- What the exercise asks: Find every line of the records that has "QVQLVESGGGLVQAGGSLRLSCAASGSISNVKAAGWYRQAPGKQRELVATILNSGSTYYADSVKGRFTISRDNAKNTVYLQMNSLKPEDTAVYYCRHLIRRGSRSPAYWGQGTQVTVSS" and return it.

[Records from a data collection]
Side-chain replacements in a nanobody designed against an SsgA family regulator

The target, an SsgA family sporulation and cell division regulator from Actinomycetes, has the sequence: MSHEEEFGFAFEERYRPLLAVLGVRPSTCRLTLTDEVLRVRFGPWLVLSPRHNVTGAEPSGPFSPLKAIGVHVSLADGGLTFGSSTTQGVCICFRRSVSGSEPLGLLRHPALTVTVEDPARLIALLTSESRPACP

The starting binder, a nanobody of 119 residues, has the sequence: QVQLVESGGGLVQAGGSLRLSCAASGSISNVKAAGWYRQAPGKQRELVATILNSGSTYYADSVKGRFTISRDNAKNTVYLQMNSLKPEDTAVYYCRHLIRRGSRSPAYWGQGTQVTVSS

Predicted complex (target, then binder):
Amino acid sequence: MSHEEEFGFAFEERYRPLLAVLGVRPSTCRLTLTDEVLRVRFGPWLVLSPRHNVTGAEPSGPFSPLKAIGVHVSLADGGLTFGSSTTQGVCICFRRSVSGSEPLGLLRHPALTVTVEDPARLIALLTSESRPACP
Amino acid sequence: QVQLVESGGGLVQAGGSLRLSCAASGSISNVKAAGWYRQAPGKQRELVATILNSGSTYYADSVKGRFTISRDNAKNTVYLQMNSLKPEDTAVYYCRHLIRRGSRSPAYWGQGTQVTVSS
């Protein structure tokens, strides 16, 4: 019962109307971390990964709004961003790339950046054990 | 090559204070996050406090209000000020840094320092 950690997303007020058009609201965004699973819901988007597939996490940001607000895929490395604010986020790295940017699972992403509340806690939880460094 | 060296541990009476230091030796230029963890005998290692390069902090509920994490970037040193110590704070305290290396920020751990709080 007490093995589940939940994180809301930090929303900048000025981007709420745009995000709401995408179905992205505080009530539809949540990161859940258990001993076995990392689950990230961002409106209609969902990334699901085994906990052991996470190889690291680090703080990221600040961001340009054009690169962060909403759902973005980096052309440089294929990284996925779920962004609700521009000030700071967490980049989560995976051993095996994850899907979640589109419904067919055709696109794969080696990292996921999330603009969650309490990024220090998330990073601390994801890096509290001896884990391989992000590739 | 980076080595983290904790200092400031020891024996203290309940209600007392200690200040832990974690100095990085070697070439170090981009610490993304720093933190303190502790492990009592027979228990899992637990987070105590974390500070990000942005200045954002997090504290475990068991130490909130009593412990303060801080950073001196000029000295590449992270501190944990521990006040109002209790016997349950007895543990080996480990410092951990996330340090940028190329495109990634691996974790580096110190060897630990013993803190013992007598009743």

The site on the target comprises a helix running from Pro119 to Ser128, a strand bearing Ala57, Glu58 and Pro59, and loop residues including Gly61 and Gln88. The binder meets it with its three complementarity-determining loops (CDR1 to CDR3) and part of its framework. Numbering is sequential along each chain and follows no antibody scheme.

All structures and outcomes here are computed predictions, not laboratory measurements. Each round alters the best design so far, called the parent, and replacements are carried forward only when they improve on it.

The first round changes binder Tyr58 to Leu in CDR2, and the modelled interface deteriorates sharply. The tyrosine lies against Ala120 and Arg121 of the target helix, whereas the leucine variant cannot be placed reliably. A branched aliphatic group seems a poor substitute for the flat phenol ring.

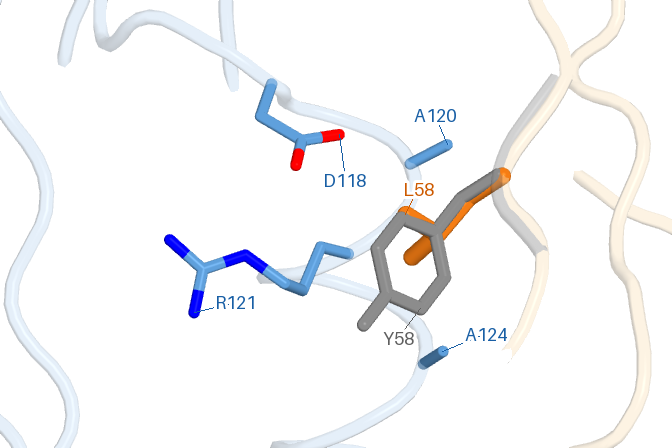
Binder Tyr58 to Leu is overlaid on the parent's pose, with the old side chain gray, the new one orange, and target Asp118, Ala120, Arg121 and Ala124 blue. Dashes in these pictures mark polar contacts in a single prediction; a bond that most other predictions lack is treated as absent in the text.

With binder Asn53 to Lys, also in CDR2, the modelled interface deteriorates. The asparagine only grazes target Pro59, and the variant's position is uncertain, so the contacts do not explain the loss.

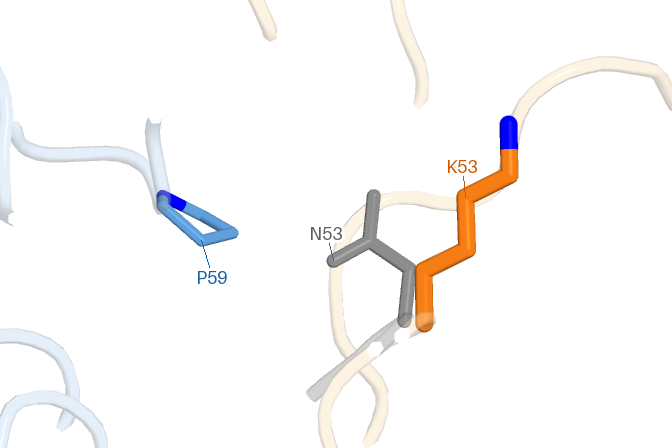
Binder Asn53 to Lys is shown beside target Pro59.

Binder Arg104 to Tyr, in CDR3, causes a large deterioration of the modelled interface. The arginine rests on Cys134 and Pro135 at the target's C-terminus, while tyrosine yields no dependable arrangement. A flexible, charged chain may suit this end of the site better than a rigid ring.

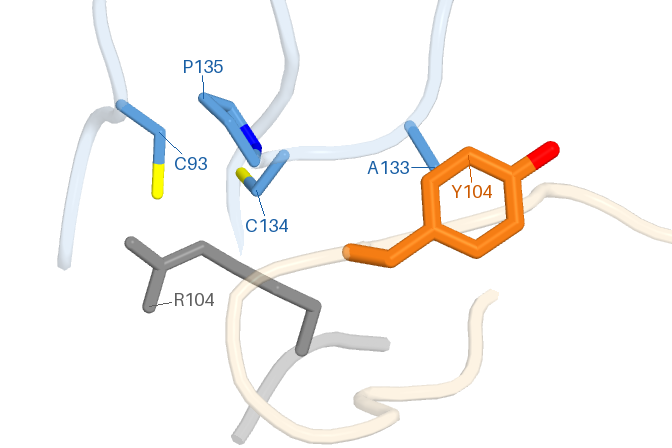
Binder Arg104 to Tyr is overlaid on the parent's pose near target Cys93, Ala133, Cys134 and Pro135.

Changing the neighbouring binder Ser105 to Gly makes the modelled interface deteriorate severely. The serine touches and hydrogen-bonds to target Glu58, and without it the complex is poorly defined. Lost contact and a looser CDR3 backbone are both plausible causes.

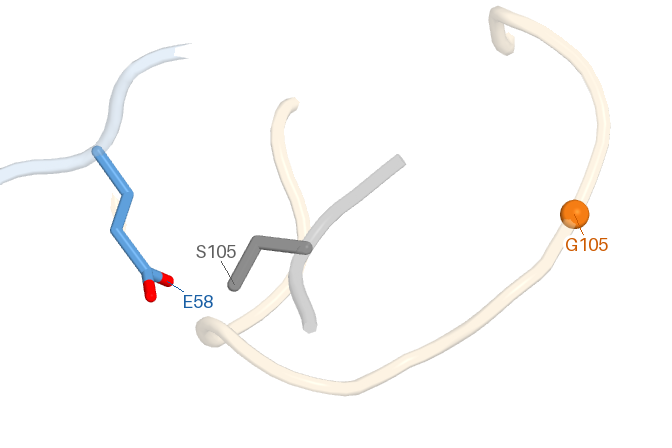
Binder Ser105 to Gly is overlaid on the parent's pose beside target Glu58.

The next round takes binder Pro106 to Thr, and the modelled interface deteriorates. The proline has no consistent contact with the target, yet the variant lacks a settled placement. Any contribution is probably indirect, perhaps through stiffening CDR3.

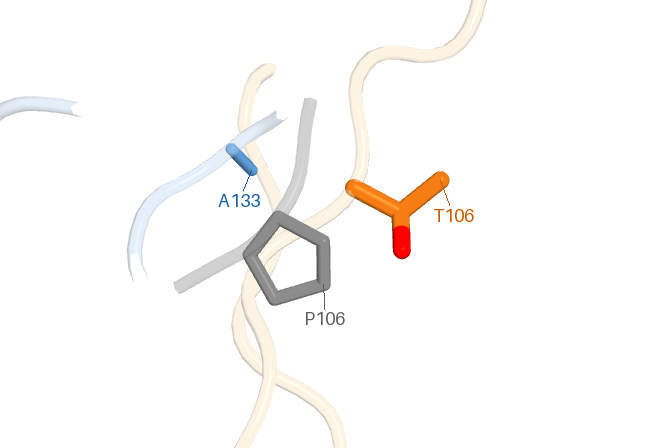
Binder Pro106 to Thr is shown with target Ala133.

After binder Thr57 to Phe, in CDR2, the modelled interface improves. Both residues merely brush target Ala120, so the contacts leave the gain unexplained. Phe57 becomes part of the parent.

- Solution to this task:
The starting binder, a nanobody of 119 residues, has the sequence: QVQLVESGGGLVQAGGSLRLSCAASGSISNVKAAGWYRQAPGKQRELVATILNSGSTYYADSVKGRFTISRDNAKNTVYLQMNSLKPEDTAVYYCRHLIRRGSRSPAYWGQGTQVTVSS
Amino acid sequence: QVQLVESGGGLVQAGGSLRLSCAASGSISNVKAAGWYRQAPGKQRELVATILNSGSTYYADSVKGRFTISRDNAKNTVYLQMNSLKPEDTAVYYCRHLIRRGSRSPAYWGQGTQVTVSS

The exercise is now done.